Creato il 30 aprile 2013 da Topolinamarta

Buona sera, cari lettori!
Ricordate del concorso di scrittura bandito dalla mia scuola un anno fa, a cui avevo partecipato col racconto “La biblioteca di notte”? Be’, la vostra Topolina ha pensato bene di fare il bis, iscrivendosi anche all’edizione di quest’anno, questa volta sperando di avere maggior fortuna (l’anno scorso, infatti, il mio racconto era stato selezionato tra i finalisti, ma non era riuscito per poco a salire sul podio dei vincitori)… che nemmeno in questa occasione, ahimè, ha guardato dalla mia parte: ho passato la selezione, ma anche ‘sta volta non sono più riuscita ad andare avanti.
In ogni caso ciò non basta certo a scoraggiare la prode Topolina, che sa già per certo di volerci riprovare per l’ultima volta. Nel frattempo, vi invito ancora una volta a leggere il mio racconto e a dirmi cosa ne pensate!

Prima di proporvelo, permettete che vi dia qualche indicazione in più.
Innanzitutto, il tema dell’edizione 2013 era “Ricordi di scuola”, come al solito da sviluppare in un testo di massimo 10’000 battute: hanno passato la selezione 9 racconti su circa 30, che sono stati inseriti nel libretto di cui vedete qui a destra la copertina.
Anche in questo caso il titolo mi solleticava non poco: come per “La biblioteca di notte” ho pensato di buttare giù un’idea che mi ronzava in testa da un pezzo, e che potrebbe essere l’antefatto di un vero e proprio libro che mi piacerebbe scrivere… però intanto prendetelo così com’è, che va già bene.
Purtroppo credo che il perno attorno a cui ruota l’intero racconto sia anche un po’ il suo punto debole (nonché, forse, uno degli aspetti che hanno contribuito a non farmi vincere), cioè che si tratta di una storia ispirata alla realtà, e che quindi chi non è a contatto con essa rischia di non capirne tutti i dettagli.
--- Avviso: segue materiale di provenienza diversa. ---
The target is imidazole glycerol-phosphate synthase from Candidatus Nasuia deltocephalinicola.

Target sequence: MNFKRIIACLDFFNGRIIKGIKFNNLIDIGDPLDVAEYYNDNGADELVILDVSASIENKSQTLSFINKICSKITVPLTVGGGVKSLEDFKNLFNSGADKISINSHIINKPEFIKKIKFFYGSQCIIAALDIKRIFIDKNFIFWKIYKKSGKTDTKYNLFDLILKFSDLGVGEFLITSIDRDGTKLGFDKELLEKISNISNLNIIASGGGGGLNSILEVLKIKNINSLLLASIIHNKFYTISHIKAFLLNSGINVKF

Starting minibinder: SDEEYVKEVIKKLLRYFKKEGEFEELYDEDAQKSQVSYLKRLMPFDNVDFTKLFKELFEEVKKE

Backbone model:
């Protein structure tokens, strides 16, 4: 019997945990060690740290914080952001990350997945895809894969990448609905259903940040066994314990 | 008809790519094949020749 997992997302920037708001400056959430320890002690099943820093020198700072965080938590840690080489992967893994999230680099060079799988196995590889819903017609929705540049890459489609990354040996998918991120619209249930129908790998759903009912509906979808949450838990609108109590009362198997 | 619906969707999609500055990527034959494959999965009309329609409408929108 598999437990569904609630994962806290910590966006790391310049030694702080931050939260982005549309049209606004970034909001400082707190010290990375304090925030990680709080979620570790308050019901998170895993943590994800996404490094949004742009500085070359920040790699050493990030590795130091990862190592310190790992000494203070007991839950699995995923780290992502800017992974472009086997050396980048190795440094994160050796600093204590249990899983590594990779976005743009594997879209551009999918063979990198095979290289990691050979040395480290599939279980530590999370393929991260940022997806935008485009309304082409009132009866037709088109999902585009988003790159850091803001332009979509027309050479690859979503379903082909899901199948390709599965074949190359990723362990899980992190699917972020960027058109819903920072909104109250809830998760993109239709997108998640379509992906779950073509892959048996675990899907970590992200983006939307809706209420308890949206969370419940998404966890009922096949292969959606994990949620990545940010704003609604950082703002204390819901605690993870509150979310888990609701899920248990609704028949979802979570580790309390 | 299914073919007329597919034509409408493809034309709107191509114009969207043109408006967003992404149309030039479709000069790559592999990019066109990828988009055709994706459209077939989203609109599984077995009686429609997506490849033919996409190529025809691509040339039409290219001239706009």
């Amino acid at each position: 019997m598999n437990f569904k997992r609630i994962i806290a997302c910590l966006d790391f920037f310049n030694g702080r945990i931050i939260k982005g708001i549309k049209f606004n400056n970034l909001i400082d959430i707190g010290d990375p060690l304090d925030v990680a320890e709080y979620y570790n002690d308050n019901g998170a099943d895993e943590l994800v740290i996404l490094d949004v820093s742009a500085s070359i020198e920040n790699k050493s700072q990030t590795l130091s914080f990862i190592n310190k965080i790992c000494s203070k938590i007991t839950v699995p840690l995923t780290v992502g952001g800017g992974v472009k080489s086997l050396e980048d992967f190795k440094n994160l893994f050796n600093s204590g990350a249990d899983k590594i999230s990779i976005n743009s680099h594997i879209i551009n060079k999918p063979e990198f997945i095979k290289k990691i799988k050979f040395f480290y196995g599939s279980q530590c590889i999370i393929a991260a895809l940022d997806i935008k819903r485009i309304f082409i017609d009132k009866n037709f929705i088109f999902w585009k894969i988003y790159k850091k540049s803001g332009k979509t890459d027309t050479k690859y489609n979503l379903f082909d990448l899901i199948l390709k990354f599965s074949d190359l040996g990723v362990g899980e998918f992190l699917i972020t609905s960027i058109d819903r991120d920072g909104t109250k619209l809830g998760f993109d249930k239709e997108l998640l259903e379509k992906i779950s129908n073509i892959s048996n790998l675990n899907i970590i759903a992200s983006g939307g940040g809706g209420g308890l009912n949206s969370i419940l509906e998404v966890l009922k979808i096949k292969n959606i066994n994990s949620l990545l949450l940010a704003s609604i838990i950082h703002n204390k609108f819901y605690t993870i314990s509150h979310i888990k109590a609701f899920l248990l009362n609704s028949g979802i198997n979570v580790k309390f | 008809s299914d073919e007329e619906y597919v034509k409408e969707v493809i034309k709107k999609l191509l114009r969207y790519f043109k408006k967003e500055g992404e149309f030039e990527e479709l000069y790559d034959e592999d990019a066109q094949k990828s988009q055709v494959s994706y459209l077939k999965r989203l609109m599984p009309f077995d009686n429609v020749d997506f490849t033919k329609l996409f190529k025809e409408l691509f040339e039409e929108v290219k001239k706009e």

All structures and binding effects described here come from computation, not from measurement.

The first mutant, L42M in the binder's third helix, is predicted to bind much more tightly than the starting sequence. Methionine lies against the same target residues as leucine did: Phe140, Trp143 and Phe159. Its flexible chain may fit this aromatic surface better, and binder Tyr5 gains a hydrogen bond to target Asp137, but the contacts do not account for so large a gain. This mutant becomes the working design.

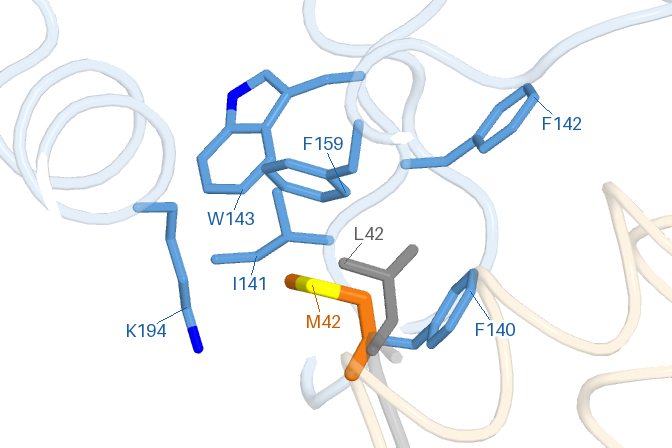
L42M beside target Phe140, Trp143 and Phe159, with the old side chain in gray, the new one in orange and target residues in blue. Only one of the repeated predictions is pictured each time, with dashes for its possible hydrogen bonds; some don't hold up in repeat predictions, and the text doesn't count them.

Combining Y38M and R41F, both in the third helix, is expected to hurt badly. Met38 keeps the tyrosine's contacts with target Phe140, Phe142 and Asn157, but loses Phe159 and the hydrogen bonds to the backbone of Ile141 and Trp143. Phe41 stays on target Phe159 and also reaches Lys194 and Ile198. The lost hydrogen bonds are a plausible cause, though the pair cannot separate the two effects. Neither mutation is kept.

Tuttavia anche lettori estranei mi hanno assicurato che diverte lo stesso, quindi spero che piaccia anche a voi.
Se qualche passo risultasse oscuro, ovviamente, non esitate a chiedere spiegazioni, e… consideratela una piccola vendetta che mi sono concessa contro la situazione che alcuni professori stanno creando nella mia classe

A questo punto, credo non ci sia altro da dire. Buona lettura!

~ La classe dei famosi ~

Benvenuto, mio caro lettore! Prego, siediti, fai come se fossi a casa tua, e soprattutto mettiti comodo. Del resto, so bene che se stai leggendo codeste parole è perché hai voglia di sollazzarti con una bella storia.
Sì, hai indovinato: io sono qui per raccontartela, questa bella storia, e ti suggerisco di ritenerti fortunato, perché ti assicuro che ben pochi hanno avuto il piacere – ma che dico… l’onore! – di leggerla.
Se accetti un consiglio spassionato, però, non alzarti prima della fine, specie se sei debole di cuore: come dicono in tv, “La lettura di questo racconto è sconsigliata a un pubblico facilmente suscettibile o soggetto ad attacchi di panico”.
Hai allacciato le cinture, dunque? Bene, ora possiamo partire con la nostra storia.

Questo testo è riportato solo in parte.